Olivier Messiaen: Catalogue d’Oiseaux
My only atonal selection is this group of works by the French composer Olivier Messiaen. He lived in the French Alps for many years, and in this series of piano pieces, Catalogue of birds, he presents his take on songs of the different birds heard around France. Much of Messiaen's music is "difficult," but if you take the time to get into this recording, you may find it enjoyable.
Arvo Pärt: Tabula Rasa
Estonian composer Arvo Pärt was "discovered" in the west in 1984 when ECM released this album. The title work, from 1977, is an example of music that deconstructs, and other works on the album are also fascinating.
Terry Riley: In C
One of the first true minimalist works, In C "consists of 53 short numbered musical phrases, lasting from half a beat to 32 beats; each phrase may be repeated an arbitrary number of times at the discretion of each musician in the ensemble. Each musician thus has control over which phrase they play, and players are encouraged to play the phrases starting at different times, even if they are playing the same phrase." (Wikipedia) This is the first recording, from 1968, led by the composer, but it has been recorded many times since.
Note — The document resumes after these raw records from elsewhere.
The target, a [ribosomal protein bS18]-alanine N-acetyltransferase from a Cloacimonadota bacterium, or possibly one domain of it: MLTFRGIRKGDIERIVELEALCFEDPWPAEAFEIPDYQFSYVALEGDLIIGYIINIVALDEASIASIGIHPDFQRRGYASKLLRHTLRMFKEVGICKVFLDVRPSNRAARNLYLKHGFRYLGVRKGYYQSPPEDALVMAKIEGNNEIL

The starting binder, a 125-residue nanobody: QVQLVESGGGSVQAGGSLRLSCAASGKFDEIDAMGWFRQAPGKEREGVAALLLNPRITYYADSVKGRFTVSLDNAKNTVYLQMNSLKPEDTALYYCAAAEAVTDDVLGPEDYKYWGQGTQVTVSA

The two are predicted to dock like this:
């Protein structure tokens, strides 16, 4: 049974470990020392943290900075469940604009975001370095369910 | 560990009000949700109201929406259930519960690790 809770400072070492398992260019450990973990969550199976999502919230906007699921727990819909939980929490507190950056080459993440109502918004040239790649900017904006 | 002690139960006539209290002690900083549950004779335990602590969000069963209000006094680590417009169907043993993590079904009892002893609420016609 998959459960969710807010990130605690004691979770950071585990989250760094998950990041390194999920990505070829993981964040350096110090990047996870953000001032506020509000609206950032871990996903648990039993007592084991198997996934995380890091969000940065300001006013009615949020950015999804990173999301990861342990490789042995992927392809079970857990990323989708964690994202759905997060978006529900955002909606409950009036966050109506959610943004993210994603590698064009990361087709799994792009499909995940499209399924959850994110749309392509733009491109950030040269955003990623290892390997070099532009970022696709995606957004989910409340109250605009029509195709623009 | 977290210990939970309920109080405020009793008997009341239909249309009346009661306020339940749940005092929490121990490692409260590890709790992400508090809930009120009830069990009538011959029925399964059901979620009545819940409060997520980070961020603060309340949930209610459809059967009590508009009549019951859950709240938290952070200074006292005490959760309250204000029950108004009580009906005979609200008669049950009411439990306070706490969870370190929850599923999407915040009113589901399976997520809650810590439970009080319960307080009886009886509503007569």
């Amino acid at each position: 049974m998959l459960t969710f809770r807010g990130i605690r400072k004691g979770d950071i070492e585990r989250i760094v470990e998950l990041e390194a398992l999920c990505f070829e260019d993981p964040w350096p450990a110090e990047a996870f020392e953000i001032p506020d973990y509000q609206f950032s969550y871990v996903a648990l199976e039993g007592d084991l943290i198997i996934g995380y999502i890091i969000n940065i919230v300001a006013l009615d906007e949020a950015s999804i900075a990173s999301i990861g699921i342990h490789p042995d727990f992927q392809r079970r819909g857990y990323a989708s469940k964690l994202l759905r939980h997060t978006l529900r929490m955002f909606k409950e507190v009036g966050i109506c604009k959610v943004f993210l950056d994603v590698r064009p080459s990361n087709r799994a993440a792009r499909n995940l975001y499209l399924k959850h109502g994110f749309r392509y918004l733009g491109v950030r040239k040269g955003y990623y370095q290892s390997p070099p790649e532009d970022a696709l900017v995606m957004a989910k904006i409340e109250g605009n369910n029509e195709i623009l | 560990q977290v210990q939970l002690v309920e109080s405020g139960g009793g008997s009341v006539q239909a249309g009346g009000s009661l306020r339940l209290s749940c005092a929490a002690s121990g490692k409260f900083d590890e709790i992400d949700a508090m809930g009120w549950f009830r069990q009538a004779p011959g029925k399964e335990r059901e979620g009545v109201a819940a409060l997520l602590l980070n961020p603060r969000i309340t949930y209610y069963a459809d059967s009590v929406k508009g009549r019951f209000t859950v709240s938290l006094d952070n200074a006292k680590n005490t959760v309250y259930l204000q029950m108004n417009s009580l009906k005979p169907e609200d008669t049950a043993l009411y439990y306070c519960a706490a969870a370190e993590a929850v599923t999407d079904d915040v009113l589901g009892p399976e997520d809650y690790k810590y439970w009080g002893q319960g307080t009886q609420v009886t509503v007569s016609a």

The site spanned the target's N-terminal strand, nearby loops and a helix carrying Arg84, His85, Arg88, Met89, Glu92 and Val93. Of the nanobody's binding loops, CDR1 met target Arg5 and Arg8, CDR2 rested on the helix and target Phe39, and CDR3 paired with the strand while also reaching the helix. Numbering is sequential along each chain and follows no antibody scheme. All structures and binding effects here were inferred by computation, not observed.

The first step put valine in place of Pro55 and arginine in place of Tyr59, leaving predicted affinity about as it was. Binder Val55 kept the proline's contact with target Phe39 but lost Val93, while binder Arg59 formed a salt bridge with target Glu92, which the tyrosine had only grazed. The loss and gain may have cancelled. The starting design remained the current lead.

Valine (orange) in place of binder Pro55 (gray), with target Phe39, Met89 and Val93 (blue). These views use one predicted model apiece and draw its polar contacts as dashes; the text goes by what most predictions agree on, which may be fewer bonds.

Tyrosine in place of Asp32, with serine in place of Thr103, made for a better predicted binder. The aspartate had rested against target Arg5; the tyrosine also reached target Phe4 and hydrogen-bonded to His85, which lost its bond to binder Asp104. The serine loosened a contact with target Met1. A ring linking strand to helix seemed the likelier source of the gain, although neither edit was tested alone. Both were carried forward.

Frederic Rzewski: The People United Will Never Be Divided
This work consists of 36 variations on a Chilean protest song ¡El pueblo unido jamás será vencido! which is both highly musical and extremely difficult to perform.
Timo Andres: Home Stretch
Timo Andres is a young composer living in New York City. This recording is probably the most classical sounding of my selection. At its center is a "reconstruction" of an incomplete Mozart piano concerto, which is "an almost entirely new-sounding piece, which I hope will be an antidote to the studied blandness of most existing completions." This is bookended by Home Stretch, a piece "in three large sections which gradually accelerate: beginning in almost total stasis, working up to an off-kilter dance with stabbing accents, and ushering in a sturm-und-drang cadenza which riles itself up into a perpetual-motion race to the finish," and Paraphrase on Themes of Brian Eno, where Andres orchestrates some of Brian Eno's songs from Before and After Science and Another Green World. (Notes from Timo Andres's website.)